Imagine yourself inside a fishbowl, looking out. What might you see? Perhaps a fish darting around in the water, strands of seaweed, the table on which the fishbowl rests, a packet of fish food on the table, and a cat staring into the bowl, its paw touching the glass.

The puzzle for artist Dick Termes, who lives in Spearfish, South Dakota, was how to paint such a scene, showing all that surrounds you. His answer was to paint the scene not on a flat canvas but on the surface of a large plastic ball. Using geometry, he worked out a way to translate the view from inside a sphere to the outside of one.


In Termes's sphere painting of a fishbowl, you can even see beyond the table and cat to glimpse the rest of the room and a kitchen to one side, where someone has apparently just finished eating fish for supper and left only bones on the plate.

Hung from a rod, the painted ball slowly rotates, presenting six different viewpoints. Amazingly, as you stare at the revolving sphere, it appears to pop inside out. You feel as if you are sucked inside to get a weirdly distorted, inside-out view of the painted scene. It's a remarkable optical illusion.

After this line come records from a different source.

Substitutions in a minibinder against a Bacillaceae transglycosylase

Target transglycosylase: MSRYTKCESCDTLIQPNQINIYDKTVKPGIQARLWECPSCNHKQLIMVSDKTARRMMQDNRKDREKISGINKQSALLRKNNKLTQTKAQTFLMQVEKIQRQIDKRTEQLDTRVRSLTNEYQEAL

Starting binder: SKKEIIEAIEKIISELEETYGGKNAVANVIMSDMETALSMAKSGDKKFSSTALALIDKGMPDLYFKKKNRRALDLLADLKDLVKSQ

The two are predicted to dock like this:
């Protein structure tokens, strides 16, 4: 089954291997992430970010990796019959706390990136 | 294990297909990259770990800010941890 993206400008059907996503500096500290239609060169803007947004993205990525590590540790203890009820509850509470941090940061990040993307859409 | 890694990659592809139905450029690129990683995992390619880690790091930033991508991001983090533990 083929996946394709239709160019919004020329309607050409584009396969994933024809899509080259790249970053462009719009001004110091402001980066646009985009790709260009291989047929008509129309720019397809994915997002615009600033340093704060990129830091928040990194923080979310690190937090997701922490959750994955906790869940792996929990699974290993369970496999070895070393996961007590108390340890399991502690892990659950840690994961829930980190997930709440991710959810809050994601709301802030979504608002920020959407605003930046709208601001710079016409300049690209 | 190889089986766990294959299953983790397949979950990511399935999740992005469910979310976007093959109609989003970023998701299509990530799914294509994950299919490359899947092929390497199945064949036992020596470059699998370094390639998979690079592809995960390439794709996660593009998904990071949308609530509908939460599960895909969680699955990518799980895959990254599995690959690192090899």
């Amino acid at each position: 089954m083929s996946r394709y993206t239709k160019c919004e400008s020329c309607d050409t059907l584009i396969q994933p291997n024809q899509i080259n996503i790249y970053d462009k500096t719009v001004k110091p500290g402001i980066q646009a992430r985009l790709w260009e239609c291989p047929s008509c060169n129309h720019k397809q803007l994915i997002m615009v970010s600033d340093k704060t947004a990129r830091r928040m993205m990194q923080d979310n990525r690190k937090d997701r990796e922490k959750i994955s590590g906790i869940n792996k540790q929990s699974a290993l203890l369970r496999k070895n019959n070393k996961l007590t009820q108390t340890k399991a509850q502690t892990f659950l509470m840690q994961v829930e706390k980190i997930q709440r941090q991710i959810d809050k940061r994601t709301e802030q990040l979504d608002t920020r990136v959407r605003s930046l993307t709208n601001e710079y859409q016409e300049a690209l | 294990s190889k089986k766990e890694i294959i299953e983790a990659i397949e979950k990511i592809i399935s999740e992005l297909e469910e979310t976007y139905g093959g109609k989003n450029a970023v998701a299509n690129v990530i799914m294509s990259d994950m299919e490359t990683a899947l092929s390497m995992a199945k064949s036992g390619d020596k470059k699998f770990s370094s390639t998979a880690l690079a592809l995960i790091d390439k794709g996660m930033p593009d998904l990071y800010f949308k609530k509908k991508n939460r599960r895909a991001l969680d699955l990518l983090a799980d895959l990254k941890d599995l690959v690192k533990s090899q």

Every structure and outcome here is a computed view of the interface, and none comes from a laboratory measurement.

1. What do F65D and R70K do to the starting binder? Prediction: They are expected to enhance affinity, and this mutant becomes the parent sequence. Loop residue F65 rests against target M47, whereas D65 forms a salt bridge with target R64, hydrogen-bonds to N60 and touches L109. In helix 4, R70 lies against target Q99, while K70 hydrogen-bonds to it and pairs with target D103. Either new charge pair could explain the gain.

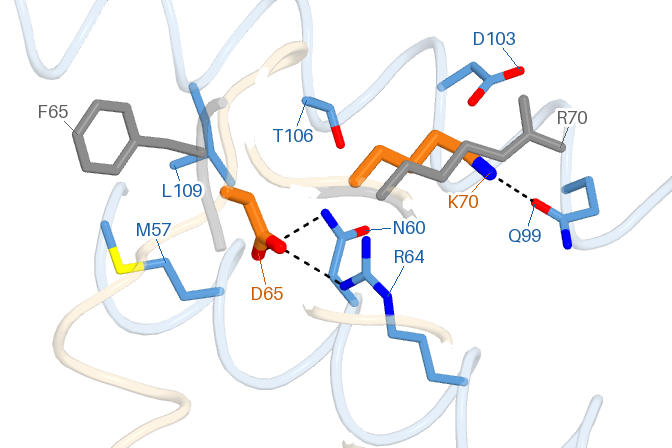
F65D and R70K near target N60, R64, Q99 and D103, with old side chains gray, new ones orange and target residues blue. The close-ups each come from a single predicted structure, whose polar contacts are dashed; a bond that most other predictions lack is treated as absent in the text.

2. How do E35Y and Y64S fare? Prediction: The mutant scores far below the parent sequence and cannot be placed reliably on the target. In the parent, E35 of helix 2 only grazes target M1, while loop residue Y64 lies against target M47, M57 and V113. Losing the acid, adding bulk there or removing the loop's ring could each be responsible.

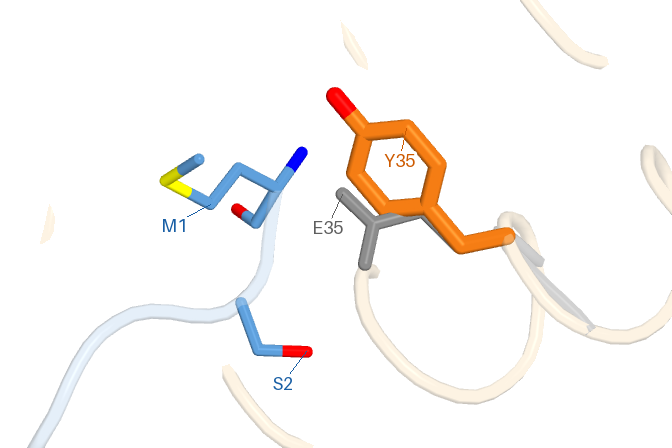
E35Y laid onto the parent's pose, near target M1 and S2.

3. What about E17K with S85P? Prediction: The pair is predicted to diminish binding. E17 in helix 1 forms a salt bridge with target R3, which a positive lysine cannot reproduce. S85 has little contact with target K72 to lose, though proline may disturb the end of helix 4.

Termes (above) has painted all sorts of scenes on the surface of spheres, including the interiors of famous buildings, many different geometric patterns, and various imaginary "dream" worlds. His largest "termesphere" started out as an orange, rotating Union 76 gas station sign (below), seven-and-a-half feet in diameter, and ended up at the Wyoming Law Enforcement Academy in Douglas, Wyoming.


Termes's sphere paintings even give you a rough idea of what your surroundings might look like if you were moving at nearly the speed of light—300,000 kilometers (about 186,000 miles) per second. Physicists have shown that no object can travel faster than this speed, and as you get closer to the universal speed limit, the appereance of your surroundings becomes distorted, much as does Sainte Chapelle (below) in one of Termes's sphere paintings.


Termes enjoys thinking about mathematical patterns, and he loves explaining and illustrating what he does so that we can all see the world from new, unusual perspectives.


Muse, September 2002, p. 42.

Dick Termes has a Web site at http://www.termespheres.com/.

Images courtesy of Dick Termes.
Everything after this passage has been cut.